Task to complete
Your task is to reproduce exactly the lines that run from the beginning of the data through the line where "structure tokens, strides" appears.
===== Records for this exercise
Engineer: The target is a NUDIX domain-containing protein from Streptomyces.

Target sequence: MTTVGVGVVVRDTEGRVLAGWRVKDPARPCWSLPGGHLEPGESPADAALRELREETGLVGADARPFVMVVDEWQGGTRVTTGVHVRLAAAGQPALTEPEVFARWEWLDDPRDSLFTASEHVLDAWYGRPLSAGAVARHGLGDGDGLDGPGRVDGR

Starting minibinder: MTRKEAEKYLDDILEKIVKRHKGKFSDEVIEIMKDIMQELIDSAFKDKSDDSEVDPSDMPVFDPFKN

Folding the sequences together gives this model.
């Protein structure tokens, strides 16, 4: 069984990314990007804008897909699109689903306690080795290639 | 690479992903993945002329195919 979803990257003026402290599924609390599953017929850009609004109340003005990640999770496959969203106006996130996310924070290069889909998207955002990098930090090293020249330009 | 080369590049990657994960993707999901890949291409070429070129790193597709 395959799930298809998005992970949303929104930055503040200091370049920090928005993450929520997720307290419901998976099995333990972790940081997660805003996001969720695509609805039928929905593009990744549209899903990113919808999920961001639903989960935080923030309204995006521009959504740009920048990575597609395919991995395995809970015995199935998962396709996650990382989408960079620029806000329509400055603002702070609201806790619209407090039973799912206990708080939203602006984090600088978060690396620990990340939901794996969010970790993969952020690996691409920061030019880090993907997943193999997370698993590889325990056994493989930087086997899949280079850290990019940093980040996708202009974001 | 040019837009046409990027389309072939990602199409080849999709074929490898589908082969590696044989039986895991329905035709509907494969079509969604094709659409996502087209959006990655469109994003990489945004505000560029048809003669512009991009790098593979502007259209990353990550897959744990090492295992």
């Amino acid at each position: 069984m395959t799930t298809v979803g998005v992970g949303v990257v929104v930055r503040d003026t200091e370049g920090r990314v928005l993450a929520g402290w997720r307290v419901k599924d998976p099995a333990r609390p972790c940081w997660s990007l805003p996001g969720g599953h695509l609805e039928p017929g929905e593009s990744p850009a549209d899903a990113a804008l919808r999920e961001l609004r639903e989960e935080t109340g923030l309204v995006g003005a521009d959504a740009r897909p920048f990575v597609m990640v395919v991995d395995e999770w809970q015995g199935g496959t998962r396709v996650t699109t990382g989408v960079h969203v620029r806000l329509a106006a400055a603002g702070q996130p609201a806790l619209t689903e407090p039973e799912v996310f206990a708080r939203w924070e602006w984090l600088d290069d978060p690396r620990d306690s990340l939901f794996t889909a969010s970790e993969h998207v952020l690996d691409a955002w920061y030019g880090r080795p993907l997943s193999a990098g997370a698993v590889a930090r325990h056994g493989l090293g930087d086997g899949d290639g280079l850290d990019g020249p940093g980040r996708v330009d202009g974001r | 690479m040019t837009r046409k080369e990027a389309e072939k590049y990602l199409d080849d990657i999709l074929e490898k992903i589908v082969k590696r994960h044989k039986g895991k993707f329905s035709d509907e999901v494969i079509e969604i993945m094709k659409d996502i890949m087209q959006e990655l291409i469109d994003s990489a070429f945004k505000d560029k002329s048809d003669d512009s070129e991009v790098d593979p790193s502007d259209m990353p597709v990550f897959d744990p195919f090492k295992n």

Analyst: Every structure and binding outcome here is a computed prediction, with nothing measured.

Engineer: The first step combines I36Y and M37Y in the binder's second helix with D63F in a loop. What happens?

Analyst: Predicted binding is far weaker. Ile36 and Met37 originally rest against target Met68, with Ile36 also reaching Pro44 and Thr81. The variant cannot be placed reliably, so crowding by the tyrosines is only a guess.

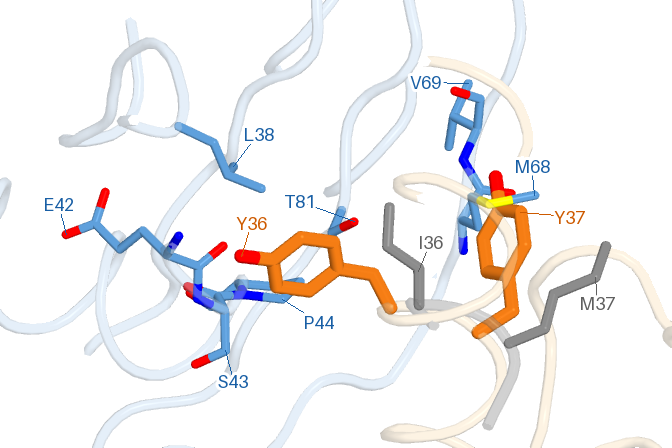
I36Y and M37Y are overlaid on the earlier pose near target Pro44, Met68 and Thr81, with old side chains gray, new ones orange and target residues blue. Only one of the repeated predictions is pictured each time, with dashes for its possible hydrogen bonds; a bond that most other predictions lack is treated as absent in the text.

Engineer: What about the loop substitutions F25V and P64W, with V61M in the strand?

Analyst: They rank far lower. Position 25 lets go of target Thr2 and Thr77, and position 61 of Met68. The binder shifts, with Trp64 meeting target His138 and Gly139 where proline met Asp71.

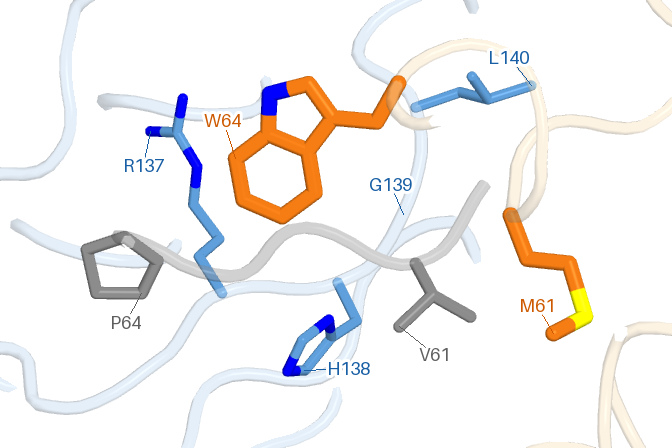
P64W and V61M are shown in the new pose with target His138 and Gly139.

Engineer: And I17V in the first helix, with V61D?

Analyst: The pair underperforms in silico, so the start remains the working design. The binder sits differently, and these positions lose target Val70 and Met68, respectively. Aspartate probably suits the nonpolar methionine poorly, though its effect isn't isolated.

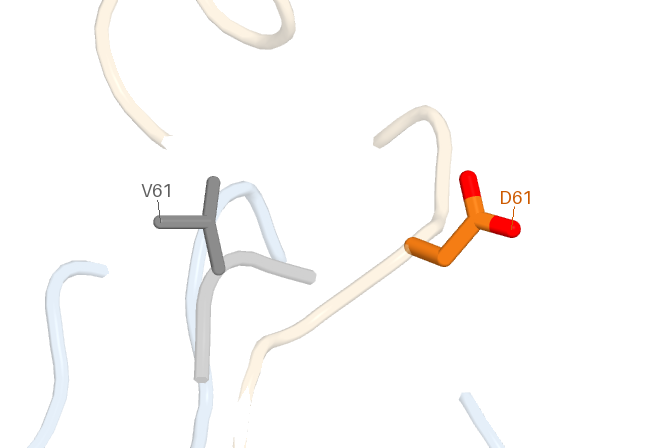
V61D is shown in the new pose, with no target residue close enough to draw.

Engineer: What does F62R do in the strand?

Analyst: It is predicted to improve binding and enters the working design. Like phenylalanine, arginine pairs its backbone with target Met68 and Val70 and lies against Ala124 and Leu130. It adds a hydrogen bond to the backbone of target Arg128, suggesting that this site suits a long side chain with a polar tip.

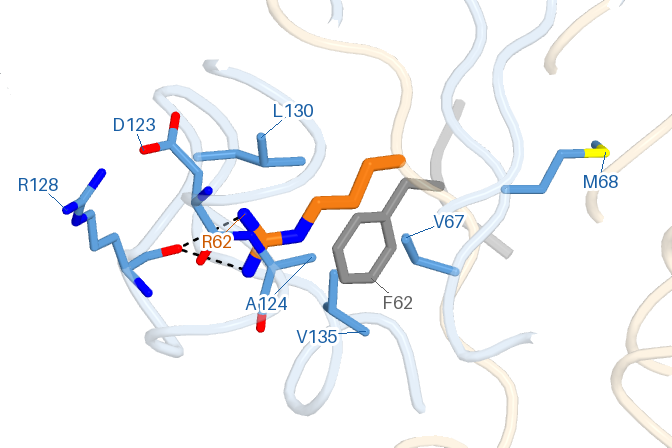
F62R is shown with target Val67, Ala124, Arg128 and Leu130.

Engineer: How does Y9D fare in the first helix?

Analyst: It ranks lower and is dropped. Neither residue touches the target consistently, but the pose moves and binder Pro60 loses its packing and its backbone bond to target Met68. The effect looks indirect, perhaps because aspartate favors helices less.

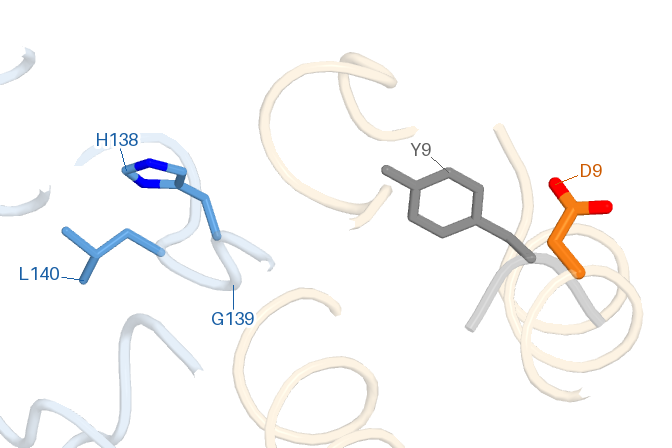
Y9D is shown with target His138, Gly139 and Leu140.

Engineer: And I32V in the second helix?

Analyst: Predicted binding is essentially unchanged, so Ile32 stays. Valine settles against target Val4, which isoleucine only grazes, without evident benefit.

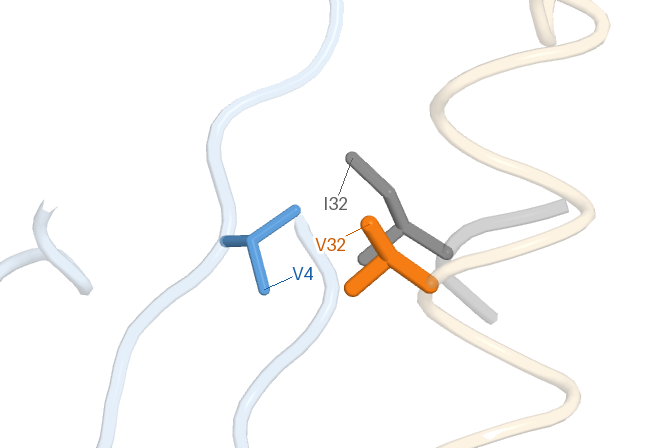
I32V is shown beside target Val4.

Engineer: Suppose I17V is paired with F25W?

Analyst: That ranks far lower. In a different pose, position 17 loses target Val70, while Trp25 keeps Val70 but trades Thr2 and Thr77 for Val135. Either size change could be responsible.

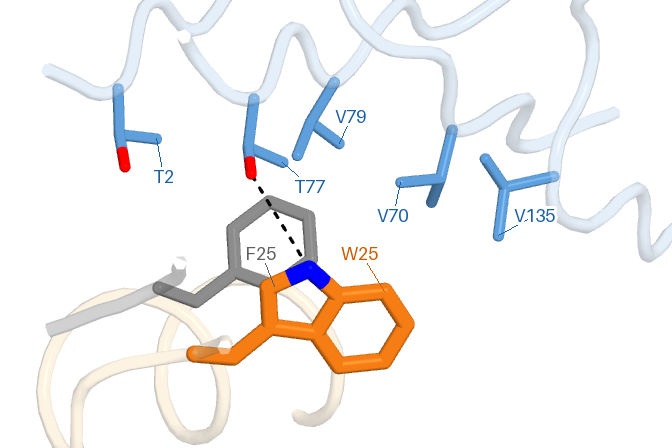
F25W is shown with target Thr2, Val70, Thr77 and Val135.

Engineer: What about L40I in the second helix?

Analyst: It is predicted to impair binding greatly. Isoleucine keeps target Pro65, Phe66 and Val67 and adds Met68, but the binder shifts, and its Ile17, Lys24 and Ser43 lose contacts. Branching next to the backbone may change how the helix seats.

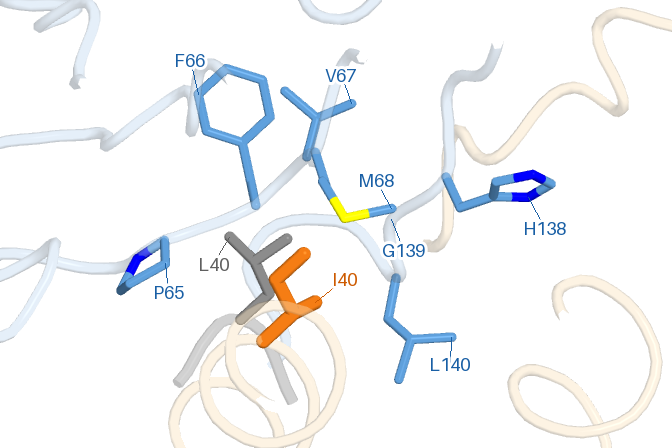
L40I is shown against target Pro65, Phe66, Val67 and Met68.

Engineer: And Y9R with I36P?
==========
Output of the task
Engineer: The target is a NUDIX domain-containing protein from Streptomyces.

Target sequence: MTTVGVGVVVRDTEGRVLAGWRVKDPARPCWSLPGGHLEPGESPADAALRELREETGLVGADARPFVMVVDEWQGGTRVTTGVHVRLAAAGQPALTEPEVFARWEWLDDPRDSLFTASEHVLDAWYGRPLSAGAVARHGLGDGDGLDGPGRVDGR

Starting minibinder: MTRKEAEKYLDDILEKIVKRHKGKFSDEVIEIMKDIMQELIDSAFKDKSDDSEVDPSDMPVFDPFKN

Folding the sequences together gives this model.
């Protein structure tokens, strides 16, 4: 069984990314990007804008897909699109689903306690080795290639 | 690479992903993945002329195919 979803990257003026402290599924609390599953017929850009609004109340003005990640999770496959969203106006996130996310924070290069889909998207955002990098930090090293020249330009 | 080369590049990657994960993707999901890949291409070429070129790193597709 395959799930298809998005992970949303929104930055503040200091370049920090928005993450929520997720307290419901998976099995333990972790940081997660805003996001969720695509609805039928929905593009990744549209899903990113919808999920961001639903989960935080923030309204995006521009959504740009920048990575597609395919991995395995809970015995199935998962396709996650990382989408960079620029806000329509400055603002702070609201806790619209407090039973799912206990708080939203602006984090600088978060690396620990990340939901794996969010970790993969952020690996691409920061030019880090993907997943193999997370698993590889325990056994493989930087086997899949280079850290990019940093980040996708202009974001 | 040019837009046409990027389309072939990602199409080849999709074929490898589908082969590696044989039986895991329905035709509907494969079509969604094709659409996502087209959006990655469109994003990489945004505000560029048809003669512009991009790098593979502007259209990353990550897959744990090492295992």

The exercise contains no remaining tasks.